Glowing like a vat of nuclear run-off and spewing sophomoric raunch across the stage, the European premiere of ‘The Toxic Avenger’ is pretty much everything you hoped (or feared) it might be.
Adapted for an off-Broadway stage by Joe DiPietro and David Bryan from Lloyd Kaufman’s classic 1984 horror film, the 2008 musical takes deformed hero Toxie and dips him in a tank of pure ‘Phantom of the Opera’. The resulting mutation is longer on laughs than its splatter-movie original, and with a real beating heart at the centre of its go-green, freak power hide.

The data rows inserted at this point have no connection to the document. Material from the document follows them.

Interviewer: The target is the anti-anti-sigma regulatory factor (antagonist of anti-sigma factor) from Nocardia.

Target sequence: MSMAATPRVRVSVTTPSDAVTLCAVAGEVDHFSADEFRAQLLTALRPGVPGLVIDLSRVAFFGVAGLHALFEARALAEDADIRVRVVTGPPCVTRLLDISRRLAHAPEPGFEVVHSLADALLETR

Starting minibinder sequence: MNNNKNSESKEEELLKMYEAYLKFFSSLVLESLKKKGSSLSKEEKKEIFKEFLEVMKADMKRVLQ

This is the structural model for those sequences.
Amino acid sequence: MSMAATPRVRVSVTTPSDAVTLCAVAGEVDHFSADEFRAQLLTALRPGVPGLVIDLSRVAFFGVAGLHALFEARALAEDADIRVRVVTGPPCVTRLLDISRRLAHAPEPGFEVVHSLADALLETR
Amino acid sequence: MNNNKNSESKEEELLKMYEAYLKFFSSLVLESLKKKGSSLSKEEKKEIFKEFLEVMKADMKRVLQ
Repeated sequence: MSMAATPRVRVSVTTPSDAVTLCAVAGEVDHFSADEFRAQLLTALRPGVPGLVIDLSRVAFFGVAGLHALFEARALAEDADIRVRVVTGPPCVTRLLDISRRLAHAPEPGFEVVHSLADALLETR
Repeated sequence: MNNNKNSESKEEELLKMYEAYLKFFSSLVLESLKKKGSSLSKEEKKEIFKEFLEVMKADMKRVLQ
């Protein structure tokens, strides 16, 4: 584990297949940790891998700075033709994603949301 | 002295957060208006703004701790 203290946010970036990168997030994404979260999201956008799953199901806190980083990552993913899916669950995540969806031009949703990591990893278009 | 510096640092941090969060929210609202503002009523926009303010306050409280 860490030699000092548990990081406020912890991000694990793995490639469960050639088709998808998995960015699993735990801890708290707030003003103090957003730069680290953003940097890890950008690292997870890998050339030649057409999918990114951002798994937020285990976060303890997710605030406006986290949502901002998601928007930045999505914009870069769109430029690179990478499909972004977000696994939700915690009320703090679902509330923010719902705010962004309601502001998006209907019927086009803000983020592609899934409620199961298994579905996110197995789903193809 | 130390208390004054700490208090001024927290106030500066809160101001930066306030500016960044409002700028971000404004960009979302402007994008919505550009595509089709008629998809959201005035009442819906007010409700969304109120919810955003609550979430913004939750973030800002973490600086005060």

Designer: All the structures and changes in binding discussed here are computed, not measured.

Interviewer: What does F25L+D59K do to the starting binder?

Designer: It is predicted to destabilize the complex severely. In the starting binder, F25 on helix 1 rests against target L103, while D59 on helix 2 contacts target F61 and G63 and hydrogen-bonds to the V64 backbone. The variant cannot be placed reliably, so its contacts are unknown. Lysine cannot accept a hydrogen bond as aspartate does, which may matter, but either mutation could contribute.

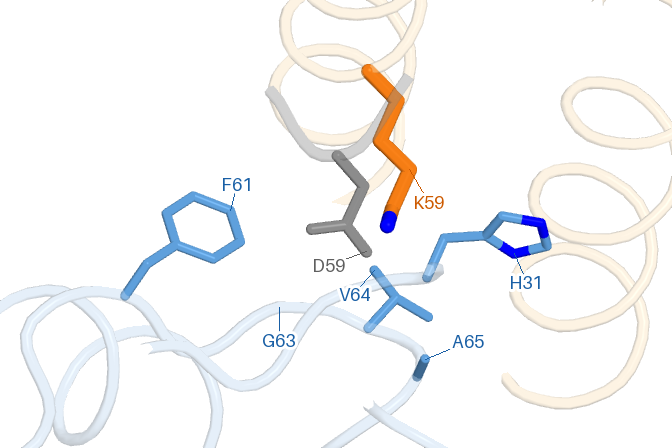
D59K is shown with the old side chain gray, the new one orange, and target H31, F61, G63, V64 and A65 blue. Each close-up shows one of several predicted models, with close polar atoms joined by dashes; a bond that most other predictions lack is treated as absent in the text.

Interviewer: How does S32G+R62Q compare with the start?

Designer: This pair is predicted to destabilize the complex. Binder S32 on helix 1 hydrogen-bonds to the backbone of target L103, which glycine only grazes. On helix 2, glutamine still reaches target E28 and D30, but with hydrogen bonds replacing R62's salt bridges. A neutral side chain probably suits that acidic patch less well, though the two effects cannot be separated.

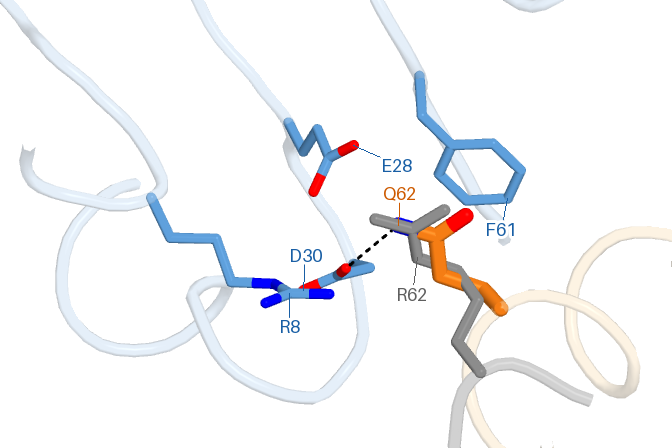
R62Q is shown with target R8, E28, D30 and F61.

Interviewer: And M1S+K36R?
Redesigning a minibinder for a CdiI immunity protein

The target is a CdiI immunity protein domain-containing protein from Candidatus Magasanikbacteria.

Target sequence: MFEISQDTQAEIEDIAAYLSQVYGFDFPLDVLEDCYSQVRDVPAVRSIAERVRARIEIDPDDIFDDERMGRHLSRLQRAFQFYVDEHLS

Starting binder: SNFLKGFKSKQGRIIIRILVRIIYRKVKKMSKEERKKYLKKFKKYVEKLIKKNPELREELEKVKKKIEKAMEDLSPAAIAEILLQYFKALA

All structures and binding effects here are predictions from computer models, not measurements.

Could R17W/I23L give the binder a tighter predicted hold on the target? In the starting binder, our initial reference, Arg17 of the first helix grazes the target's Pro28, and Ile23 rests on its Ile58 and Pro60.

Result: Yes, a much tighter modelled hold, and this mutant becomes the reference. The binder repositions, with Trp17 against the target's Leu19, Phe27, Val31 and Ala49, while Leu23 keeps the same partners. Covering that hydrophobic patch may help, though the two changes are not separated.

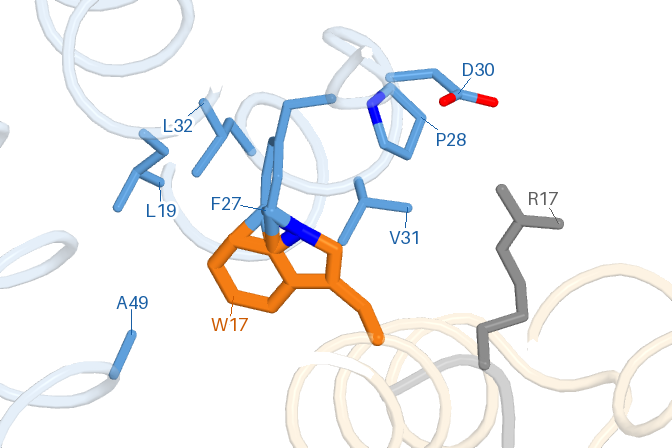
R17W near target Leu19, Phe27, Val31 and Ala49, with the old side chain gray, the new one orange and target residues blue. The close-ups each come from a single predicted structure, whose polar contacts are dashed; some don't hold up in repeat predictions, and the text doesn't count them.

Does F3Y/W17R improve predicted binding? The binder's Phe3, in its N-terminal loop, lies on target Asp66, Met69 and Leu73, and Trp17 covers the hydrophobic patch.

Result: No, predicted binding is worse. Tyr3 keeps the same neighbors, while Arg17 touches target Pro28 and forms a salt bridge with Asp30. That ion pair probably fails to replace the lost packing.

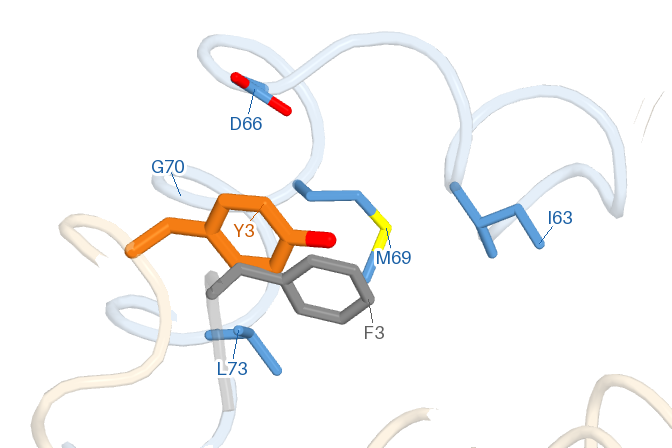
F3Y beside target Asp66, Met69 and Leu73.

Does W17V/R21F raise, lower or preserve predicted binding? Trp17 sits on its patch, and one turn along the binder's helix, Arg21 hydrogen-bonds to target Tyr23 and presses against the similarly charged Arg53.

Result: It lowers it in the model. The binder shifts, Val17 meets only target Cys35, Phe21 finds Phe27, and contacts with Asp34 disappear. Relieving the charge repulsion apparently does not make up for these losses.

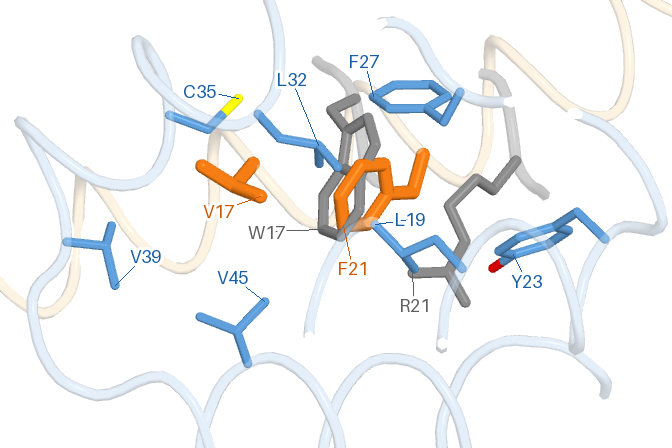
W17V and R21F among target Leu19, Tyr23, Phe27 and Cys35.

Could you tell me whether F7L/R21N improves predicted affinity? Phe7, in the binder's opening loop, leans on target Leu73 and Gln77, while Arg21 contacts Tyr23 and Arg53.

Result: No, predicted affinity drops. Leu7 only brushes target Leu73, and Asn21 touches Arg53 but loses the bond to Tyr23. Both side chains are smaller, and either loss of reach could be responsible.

Melvin Ferd the Third is the nerd who finds himself transformed into a gloopy, hunky superhero after he takes a bath in a barrel of glowing ooze. It gives him the guts to take on Tromaville’s dastardly, solution-happy Mayor, and the (ahem) tackle to tackle man-eating, blind librarian Sarah. From there to absurdity, it’s a classic love story painted in radioactive neons, with a booming score that swipes snatches of gospel and country to augment its power-ballad base.

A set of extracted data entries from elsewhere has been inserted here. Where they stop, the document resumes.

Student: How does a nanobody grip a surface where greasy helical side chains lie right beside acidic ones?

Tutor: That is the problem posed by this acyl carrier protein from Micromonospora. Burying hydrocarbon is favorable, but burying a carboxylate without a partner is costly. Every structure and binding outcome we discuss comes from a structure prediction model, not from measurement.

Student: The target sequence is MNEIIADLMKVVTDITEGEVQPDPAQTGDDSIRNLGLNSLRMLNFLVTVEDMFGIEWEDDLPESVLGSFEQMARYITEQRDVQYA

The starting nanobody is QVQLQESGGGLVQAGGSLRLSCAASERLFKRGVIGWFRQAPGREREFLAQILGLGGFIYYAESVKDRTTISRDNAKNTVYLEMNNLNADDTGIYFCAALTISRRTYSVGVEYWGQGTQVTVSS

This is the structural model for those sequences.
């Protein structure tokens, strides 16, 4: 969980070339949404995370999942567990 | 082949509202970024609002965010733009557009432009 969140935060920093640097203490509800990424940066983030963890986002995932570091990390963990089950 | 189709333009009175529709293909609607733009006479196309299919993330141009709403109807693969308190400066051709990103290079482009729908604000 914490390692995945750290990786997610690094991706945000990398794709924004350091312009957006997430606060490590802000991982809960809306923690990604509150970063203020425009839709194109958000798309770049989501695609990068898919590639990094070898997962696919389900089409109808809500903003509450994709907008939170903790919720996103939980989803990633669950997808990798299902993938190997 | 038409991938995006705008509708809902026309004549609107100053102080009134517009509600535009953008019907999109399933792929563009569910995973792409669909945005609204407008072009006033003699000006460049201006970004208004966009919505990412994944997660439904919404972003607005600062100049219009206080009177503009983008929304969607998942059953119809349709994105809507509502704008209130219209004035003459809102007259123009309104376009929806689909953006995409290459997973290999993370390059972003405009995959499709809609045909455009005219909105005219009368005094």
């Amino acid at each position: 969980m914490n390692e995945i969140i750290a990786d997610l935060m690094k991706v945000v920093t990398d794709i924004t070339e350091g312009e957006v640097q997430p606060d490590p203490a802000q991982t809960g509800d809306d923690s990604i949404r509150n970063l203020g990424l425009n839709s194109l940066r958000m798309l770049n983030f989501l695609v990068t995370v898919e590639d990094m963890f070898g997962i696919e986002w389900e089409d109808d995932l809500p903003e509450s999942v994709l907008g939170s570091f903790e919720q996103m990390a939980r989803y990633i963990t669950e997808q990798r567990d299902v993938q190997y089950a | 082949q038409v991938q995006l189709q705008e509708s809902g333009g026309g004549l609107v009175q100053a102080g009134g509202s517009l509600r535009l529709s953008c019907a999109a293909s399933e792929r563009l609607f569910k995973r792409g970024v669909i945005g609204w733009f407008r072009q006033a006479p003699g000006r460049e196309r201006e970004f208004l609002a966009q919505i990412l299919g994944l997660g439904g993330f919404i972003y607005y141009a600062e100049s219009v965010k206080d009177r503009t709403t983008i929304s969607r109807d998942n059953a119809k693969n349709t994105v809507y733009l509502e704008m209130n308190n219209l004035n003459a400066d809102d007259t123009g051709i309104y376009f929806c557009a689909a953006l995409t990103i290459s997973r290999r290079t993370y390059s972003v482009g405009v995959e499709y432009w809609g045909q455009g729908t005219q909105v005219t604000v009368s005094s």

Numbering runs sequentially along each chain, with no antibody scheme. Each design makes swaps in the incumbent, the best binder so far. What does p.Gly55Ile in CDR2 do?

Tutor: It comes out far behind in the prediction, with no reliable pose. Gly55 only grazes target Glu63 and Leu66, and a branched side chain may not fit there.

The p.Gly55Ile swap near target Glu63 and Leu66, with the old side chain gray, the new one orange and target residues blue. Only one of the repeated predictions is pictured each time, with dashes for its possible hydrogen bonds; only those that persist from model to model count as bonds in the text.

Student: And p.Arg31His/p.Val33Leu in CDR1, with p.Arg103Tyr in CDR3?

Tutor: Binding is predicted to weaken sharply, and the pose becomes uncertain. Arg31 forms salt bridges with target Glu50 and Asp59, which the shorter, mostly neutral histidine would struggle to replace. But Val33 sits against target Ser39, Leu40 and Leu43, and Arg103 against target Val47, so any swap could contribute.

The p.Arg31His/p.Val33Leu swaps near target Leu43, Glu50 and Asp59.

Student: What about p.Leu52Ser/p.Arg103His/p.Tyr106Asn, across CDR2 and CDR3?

Aria Entertainment meld its typically sky-high production values with the team behind last year’s stunning ‘Shock Treatment’ stage premiere, giving director Benji Sperring and musical director Alex Beetschen a spectacular playground of a production to run riot in. Design from Mike Lees is a pure B-movie joy, capturing the joyously shaky production values of Toxie creators Troma Inc, and the tiny cast of five have a visible blast filling out the bulging population of Tromaville, New Jersey.
Despite the pleasingly right-on message, there are sticky points, with a few too many gags reliant on the ‘hilarious’ potential of a blind character bumping into things, yucks that feel uncomfortably exposed outside of the more pointedly extreme universe of Kaufman’s films. But this is a show with its mutant heart in the right place, a nuclear meltdown of arse-kicking choruses and eco-savvy bodily dismemberment.
This review is from 2016. 'The Toxic Avenger' will have a run at the Arts Theatre in Autumn 2017.